While this is for sure just some rough estimate, I am curious how this payload of one million tons is calculated? (or another figure targeting such an estimate)
In 2016 he talked also about that there could be same number of people by 2060s on Mars. That would be, each colonist takes on average 1 ton of payload including him/herself, but that would mean, their payload is 100% self-sustainable which is hard to imagine, so maybe they would have 500 kg their own private and professional stuff and the remaining mass being power plant parts or road building machines etc.
Please share if you know actual facts beyond these speculations of mine.
QUESTION
If this payload would be calculated with an uncertainty between 100K metric tons and 10m tons, what method should be followed to include all items so that relevant interdisciplinary experts would agree that this should be with an acceptable human mission risk condition to be sufficient to kick-off a sustainable Mars colony?
UPDATE I do not even know whether there is a "bill of material list" to have an idea of a little bit more precise drill down with a pragmatic level of uncertainty.
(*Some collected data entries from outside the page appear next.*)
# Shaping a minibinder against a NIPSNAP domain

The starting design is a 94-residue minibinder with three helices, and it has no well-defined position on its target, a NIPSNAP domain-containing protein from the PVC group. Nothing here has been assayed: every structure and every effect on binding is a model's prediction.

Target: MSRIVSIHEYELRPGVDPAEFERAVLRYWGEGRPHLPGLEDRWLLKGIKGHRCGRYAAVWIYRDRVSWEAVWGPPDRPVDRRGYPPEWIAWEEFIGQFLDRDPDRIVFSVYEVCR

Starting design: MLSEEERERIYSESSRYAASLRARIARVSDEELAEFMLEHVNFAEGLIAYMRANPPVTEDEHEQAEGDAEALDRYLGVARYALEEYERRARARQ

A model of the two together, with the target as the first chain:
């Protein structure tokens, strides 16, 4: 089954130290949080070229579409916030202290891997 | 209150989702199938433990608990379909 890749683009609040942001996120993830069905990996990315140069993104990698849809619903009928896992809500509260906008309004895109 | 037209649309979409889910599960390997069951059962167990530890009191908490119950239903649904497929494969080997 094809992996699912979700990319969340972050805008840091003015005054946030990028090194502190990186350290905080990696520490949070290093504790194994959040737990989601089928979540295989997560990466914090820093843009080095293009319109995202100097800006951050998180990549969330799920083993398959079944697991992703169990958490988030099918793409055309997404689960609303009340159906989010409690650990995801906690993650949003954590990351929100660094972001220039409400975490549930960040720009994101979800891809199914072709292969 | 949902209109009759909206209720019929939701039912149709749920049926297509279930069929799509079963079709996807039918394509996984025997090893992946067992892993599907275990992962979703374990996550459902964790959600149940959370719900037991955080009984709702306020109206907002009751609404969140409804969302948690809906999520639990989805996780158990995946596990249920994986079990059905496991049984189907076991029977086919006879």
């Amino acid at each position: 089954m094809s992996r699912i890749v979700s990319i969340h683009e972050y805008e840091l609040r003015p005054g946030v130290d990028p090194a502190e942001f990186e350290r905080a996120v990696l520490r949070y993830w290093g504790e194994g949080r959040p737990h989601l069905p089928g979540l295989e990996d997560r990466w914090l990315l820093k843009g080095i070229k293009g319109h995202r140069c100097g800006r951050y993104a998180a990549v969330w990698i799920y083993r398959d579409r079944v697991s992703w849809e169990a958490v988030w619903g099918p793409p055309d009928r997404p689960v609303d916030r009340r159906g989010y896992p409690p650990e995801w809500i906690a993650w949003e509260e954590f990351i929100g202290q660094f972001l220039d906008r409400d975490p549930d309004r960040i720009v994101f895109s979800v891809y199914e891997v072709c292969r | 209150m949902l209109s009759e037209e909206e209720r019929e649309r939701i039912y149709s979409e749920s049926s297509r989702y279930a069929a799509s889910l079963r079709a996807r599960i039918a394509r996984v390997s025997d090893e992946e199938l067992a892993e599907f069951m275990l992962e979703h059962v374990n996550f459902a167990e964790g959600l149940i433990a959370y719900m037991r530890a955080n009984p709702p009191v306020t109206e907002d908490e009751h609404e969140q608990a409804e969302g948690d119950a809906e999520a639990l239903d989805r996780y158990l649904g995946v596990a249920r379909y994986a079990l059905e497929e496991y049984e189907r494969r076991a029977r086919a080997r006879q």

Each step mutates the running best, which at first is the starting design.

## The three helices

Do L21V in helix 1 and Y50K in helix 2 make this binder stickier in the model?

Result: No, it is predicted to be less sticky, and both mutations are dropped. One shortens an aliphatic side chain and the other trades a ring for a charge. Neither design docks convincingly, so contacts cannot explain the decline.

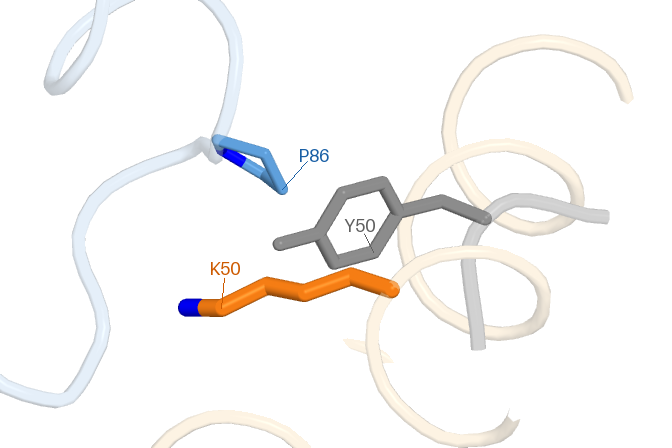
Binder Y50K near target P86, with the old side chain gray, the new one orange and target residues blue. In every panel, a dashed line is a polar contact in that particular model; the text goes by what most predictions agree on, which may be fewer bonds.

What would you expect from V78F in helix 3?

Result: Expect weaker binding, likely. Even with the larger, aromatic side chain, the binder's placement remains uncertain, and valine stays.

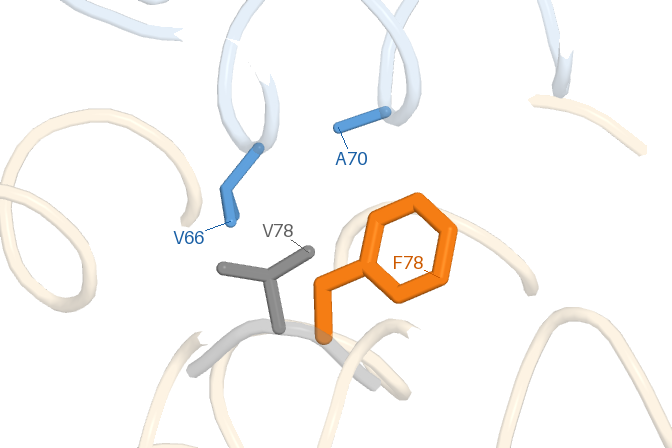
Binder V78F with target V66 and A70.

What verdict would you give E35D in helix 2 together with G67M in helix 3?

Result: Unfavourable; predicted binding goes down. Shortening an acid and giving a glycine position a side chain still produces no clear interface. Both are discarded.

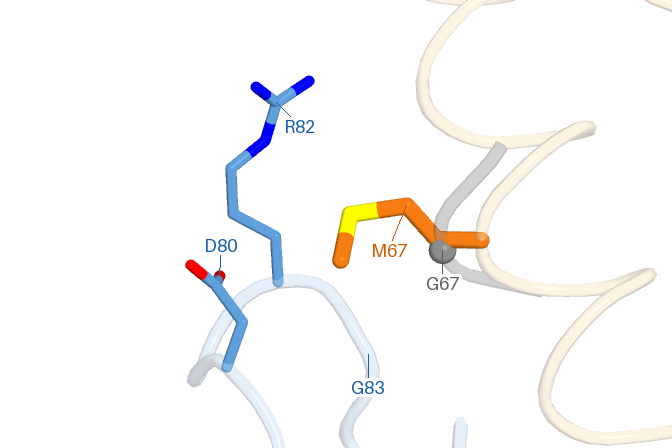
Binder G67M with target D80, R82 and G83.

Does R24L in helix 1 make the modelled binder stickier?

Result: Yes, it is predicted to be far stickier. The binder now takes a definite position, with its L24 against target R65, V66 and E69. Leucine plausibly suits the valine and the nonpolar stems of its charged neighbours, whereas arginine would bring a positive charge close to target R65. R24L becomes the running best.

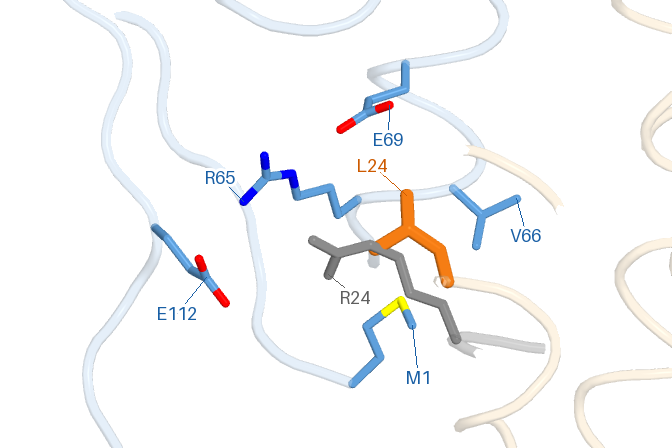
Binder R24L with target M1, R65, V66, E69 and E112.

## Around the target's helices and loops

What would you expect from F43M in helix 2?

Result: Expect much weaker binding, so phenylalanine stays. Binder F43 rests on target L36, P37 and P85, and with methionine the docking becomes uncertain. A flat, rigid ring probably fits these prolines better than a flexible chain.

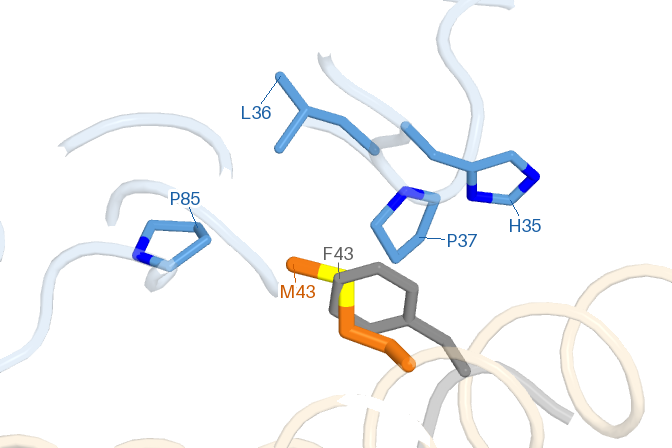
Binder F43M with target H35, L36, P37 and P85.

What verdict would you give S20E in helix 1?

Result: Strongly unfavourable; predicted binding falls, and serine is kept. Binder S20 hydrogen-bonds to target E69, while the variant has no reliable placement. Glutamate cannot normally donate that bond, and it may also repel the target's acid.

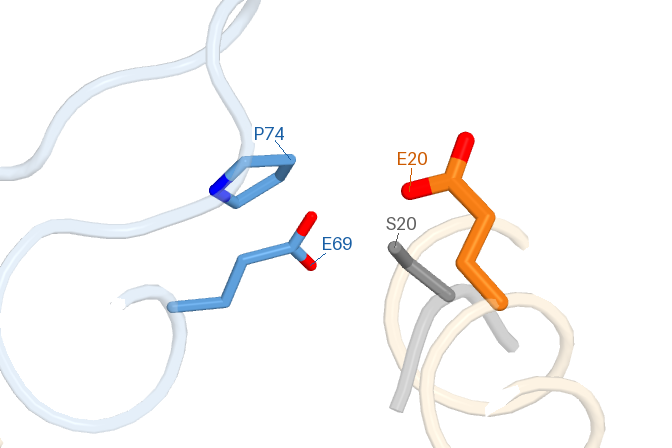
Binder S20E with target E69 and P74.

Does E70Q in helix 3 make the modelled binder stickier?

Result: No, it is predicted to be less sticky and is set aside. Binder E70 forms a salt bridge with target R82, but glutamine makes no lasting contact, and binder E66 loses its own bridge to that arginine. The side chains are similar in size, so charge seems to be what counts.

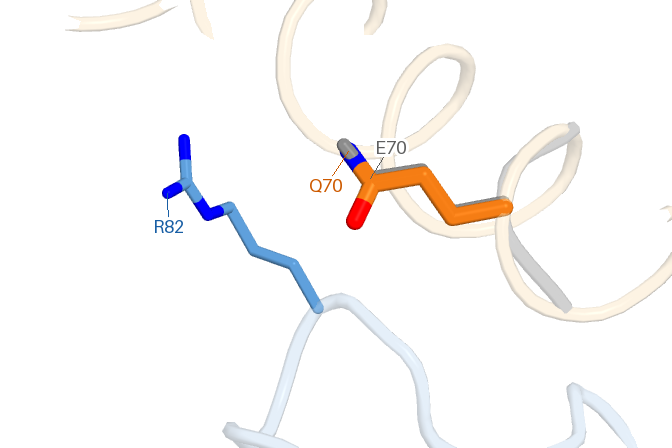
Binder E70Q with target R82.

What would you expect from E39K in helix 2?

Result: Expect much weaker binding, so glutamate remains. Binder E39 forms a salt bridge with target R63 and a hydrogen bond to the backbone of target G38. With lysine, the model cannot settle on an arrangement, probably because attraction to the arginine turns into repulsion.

Following an idea from a comment below to start with heavy necessities:
- Ice mining equipment
- Solar panel manufacturing equipment
- Fuel production equipment
- Machines for road and landing area construction
- Machines for base habitat structure construction
- -> further things and things to produce things (with sufficient recursion levels) which make out a sustainable colony i.e. no supply required for critical goods
UPDATE2 This is not about how wrong or right is Elon Musk with his estimation, neither about what exactly makes a sustainable colony. It's the question about how such an estimate can be done to be correct i.e. in defined parameters window for the hypothetical total payload and acceptable risk level.